### Limits part 1: Infinite sequences: Techniques

### The squeeze lemma

Watch the animation of the sequence \(b_n = \frac{1+(-1)^n}{n}\) below:

The sequence consists of two parts: the constant sequence \(0\) and the sequence \(\frac{2}{n}\). These two sequences both converge to \(0\) as \(n\to\infty\), so we would like to conclude that \(\lim_{n\to\infty} b_n = 0\) as well. The squeeze lemma justifies this:

Squeeze lemma Suppose that \((a_n)_{n\in\mathbb N}, (b_n)_{n\in\mathbb N}\) and \((c_n)_{n\in\mathbb N}\) are three sequences with \(a_n \leq b_n \leq c_n\) for all \(n\). If \[ \lim_{n\to\infty} a_n = \lim_{n\to\infty} c_n,\] then \(b_n\) converges as well and the limit equals the limit of the other two sequences: \[ \lim_{n\to\infty} a_n =\lim_{n\to\infty} b_n= \lim_{n\to\infty} c_n\text.\]

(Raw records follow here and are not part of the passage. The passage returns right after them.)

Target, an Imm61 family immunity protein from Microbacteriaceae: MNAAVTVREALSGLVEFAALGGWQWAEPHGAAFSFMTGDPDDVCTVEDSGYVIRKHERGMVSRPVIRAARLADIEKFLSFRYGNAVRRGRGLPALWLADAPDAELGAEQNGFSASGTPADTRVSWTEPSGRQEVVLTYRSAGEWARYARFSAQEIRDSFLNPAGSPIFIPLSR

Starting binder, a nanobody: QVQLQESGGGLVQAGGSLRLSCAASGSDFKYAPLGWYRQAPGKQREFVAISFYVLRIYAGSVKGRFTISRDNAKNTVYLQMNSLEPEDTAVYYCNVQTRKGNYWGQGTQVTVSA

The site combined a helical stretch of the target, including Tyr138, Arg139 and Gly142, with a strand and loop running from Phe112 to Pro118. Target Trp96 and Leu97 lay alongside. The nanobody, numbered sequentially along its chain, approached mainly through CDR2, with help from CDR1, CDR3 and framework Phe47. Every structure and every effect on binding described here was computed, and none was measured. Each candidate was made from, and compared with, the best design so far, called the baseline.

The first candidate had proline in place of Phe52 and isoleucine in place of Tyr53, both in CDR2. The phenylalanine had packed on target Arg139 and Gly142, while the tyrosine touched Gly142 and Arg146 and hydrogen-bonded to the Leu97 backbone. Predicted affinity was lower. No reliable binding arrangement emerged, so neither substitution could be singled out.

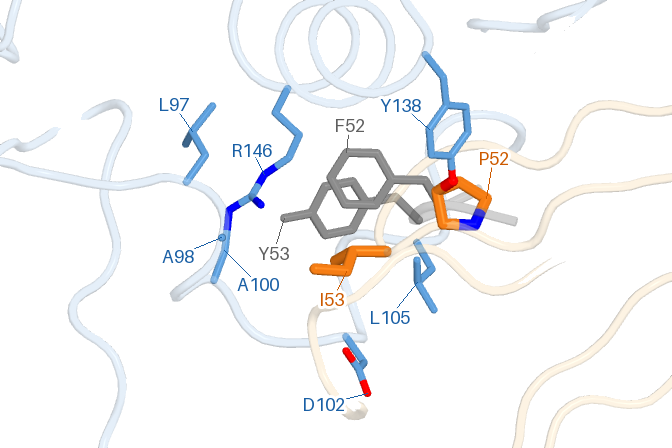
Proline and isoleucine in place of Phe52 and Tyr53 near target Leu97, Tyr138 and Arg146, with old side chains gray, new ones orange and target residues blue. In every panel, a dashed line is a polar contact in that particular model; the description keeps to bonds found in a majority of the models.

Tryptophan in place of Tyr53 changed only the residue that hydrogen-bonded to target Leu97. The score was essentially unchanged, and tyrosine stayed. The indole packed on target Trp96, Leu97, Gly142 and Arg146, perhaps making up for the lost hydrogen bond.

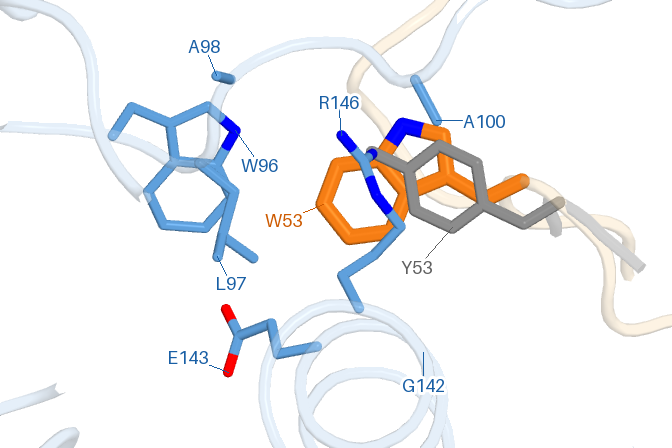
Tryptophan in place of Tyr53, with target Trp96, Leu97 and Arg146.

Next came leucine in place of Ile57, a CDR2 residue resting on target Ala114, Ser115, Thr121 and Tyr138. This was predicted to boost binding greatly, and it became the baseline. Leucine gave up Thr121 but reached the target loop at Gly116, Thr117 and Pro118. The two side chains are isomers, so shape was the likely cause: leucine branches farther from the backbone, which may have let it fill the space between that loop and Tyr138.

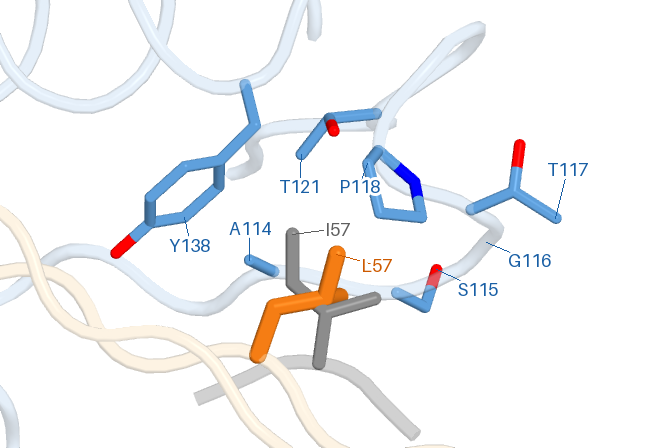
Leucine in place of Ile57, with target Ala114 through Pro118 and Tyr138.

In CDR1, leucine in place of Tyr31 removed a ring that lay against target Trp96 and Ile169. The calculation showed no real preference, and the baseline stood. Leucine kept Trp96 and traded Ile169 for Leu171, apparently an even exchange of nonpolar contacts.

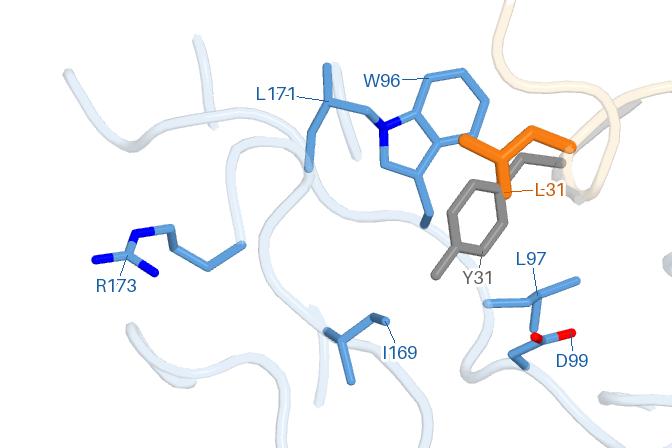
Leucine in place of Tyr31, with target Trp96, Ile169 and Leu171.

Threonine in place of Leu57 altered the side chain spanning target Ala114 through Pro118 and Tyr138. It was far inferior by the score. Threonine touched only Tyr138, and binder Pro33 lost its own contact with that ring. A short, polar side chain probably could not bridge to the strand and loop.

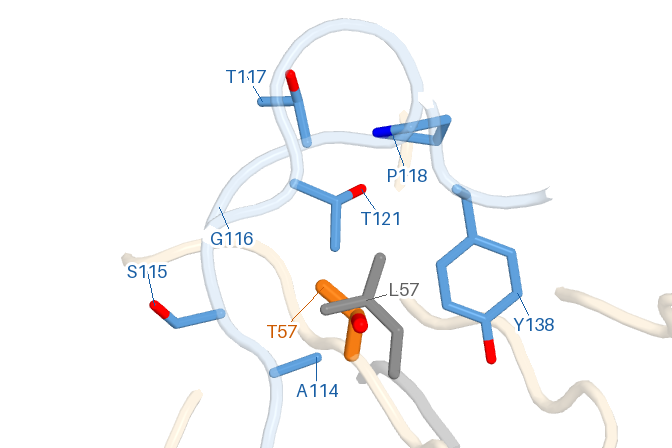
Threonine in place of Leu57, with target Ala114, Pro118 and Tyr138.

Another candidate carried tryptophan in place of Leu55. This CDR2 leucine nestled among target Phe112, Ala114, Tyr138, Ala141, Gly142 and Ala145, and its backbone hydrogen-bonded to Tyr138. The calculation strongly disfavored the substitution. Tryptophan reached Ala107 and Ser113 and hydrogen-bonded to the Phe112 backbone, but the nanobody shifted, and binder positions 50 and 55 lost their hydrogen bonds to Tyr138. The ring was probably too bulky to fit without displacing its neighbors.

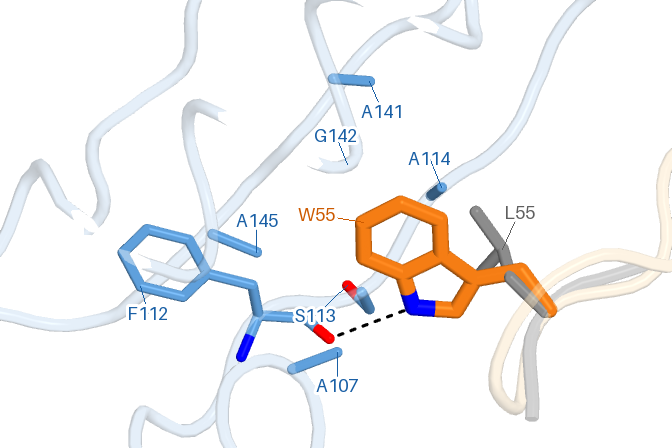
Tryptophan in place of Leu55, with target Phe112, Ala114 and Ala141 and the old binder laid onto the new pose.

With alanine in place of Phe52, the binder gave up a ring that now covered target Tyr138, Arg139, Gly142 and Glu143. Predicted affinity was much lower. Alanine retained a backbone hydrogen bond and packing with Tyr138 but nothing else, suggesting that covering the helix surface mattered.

In our example of \(b_n = \frac{1+(-1)^n}{n}\) we choose \(a_n = 0\) and \(c_n = \frac{2}{n}\) since \[0 \leq \frac{1+(-1)^n}{n} \leq \frac{2}{n}\] for all \(n\). The lemma now implies that \[ 0 \leq \lim_{n\to\infty} b_n \leq 0 \] So the limit equals \(0\).